Now a resident of Lincolnville, she lived in Union from 1976 to 2000 and raised her children there while working at the local elementary school Stewart attended, immediately next door to the campground.

Pike knew Stewart as a student and through her friendships with Pike’s children, and remembered her fondly, she said. She hopes the arrest will bring some closure to friends and family.
Like many others, Pike never used to lock her doors at night. Now she does.
Andrew Jura, who lives a mile away from Crawford Pond, said he’s not too concerned about an ongoing threat to the public, although some neighbors are, and a viral video last week that attempted to link Stewart’s death to a serial killer “didn’t help.” Speculation about the case led state police to condemn those “irresponsible” theories.
“Everybody’s just curious to find out what happened,” Jura said.
Jura knew Stewart, too. They once lobstered from the same wharf in Tenants Harbor, where she lived and worked for many years on the water and in the trades. She was a nice woman who always had a smile on her face, even when things weren’t going her way, he said.
People in Tenants Harbor all spoke highly of Stewart last week, remembering her as hardworking, funny, upbeat and always ready to help other people.
Jura spoke to a reporter on the Union Fairgrounds, where he’s vice president and was busy preparing for opening day of the fair in a week and a half. Organizers wondered whether the killing would also limit attendance if it went unsolved, he said. Even before it happened, they had worried about keeping up participation in the town’s landmark fair.

For now, Jura is taking a wait-and-see approach to the case, noting that the police said they made the arrest “in connection” with the killing, but not necessarily naming a culprit.
Judy and George Gross, longtime fair trustees from Bristol who were repainting a sheep barn Thursday in preparation for opening day, said they had also heard people saying they might stay home because of the case.
They were glad to hear an arrest had been made and hoped that, if the teenager was involved in the crime, justice would be served.
“I hope that will put a lot of people’s minds at ease,” Judy Gross said of the arrest.
The Grosses were also shocked that a slaying could happen here. It’s something they said they might expect in a bigger city, but not in Union, which had a population of 2,383 in 2020.

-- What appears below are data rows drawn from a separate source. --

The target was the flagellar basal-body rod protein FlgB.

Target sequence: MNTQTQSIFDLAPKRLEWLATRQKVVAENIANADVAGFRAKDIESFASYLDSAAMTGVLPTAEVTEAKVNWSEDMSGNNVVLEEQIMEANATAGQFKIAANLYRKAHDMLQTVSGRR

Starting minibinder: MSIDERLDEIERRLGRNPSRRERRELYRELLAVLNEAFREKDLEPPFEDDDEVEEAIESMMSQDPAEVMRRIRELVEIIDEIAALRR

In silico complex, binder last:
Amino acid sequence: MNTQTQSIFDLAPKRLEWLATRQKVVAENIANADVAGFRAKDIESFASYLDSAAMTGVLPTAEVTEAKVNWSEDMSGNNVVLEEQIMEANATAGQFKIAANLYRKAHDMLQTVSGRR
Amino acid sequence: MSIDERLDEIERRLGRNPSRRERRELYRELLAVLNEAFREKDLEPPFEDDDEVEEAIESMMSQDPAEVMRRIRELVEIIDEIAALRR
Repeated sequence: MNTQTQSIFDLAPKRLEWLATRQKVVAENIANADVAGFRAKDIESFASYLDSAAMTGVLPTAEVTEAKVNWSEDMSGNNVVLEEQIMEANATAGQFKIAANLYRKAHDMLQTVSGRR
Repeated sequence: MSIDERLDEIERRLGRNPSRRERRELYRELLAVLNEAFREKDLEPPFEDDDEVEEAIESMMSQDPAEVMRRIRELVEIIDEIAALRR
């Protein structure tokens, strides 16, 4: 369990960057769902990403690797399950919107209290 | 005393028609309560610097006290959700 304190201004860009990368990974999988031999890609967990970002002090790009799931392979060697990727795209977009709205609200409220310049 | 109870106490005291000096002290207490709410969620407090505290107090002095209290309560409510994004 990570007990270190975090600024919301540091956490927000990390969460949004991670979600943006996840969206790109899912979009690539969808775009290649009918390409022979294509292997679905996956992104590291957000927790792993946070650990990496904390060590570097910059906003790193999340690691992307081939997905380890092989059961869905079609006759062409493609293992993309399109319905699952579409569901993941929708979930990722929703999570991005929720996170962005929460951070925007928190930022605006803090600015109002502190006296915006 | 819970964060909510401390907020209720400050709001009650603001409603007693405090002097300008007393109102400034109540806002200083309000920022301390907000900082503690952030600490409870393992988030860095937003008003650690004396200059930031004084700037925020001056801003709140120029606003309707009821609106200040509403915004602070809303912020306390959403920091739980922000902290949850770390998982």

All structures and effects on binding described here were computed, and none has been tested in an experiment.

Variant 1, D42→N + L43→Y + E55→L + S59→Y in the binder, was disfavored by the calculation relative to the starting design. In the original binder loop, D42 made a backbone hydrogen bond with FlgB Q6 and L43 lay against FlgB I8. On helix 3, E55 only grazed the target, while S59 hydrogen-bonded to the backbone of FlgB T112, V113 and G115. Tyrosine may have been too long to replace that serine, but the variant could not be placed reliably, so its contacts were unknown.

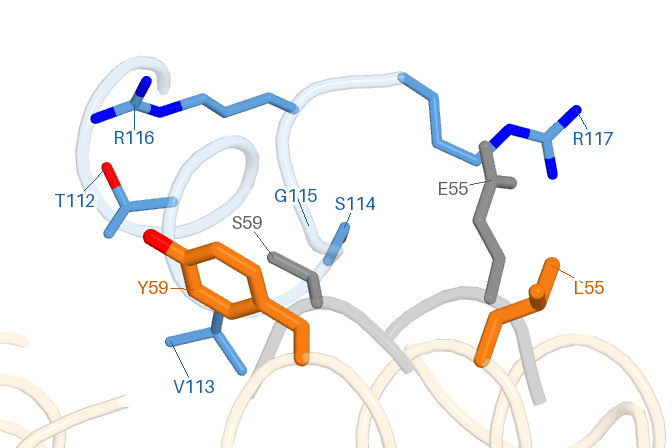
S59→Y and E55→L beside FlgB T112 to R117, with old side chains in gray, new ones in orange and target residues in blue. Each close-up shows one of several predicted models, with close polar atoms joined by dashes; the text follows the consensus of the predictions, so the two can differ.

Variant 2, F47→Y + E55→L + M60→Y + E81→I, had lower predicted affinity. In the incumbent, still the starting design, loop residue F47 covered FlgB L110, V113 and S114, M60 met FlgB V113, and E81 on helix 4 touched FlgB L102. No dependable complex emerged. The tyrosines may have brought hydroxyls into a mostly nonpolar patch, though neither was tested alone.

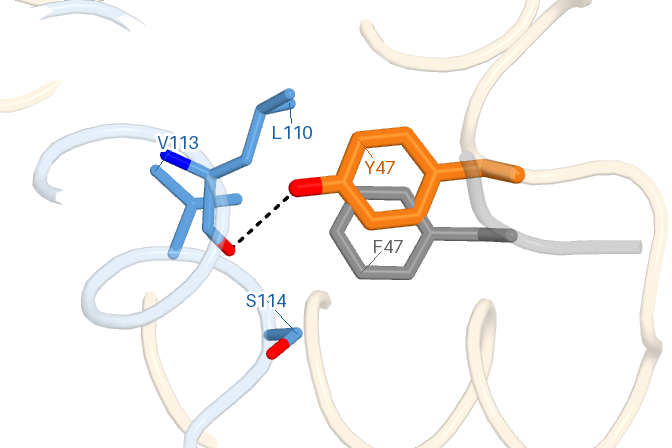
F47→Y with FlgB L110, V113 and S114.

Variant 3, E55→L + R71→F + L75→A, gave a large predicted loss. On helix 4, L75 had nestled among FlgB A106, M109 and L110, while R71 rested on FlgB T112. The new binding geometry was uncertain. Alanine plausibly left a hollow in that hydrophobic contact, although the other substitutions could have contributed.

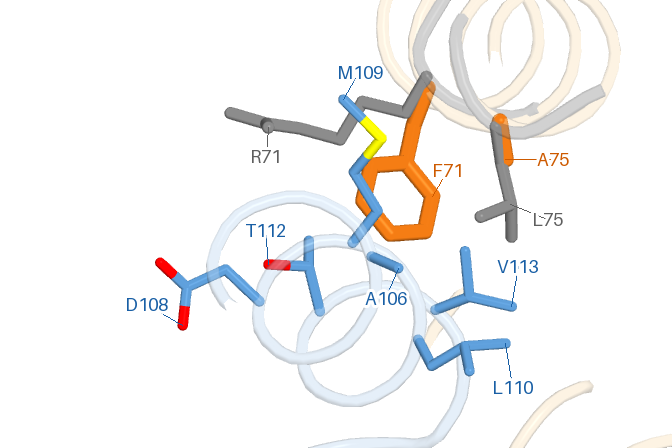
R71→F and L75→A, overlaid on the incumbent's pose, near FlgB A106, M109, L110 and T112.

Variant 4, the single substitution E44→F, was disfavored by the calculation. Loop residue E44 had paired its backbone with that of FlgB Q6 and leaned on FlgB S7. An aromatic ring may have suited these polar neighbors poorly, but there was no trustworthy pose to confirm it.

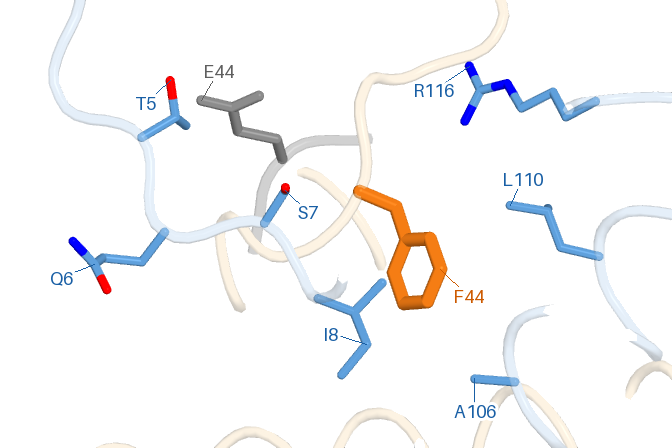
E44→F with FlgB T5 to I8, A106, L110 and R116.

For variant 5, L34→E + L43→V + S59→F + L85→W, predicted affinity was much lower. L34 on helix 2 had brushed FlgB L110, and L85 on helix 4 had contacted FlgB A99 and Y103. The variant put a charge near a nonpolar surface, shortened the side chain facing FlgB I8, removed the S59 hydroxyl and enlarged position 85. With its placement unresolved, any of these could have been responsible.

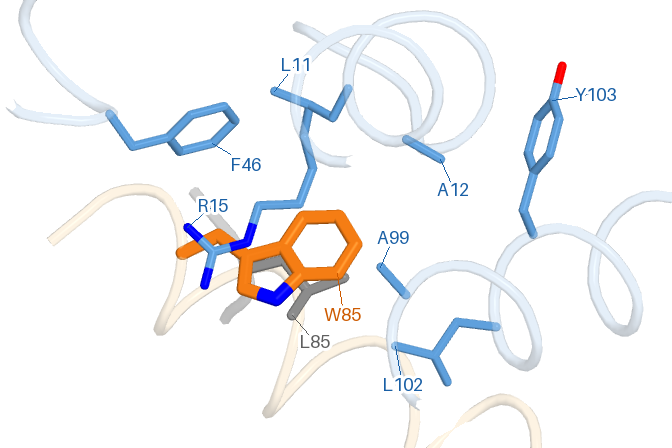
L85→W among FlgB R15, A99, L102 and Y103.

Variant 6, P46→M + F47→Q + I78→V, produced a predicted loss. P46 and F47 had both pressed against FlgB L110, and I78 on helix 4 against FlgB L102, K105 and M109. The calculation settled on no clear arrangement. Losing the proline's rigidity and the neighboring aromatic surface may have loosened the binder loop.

Such violence isn’t totally unheard of in the area. A man who was outside the Mic Mac Store adjoining the campground on Thursday — and declined to give his name — pointed to other killings that have happened in the region in recent decades.
The town has also grown since the pandemic, he said, and even before this, the area no longer felt like rural America to him.
The man said he wasn’t concerned about his own safety in the wake of the crime, though he does worry about his daughters.
“But I’m always worried about them,” he said.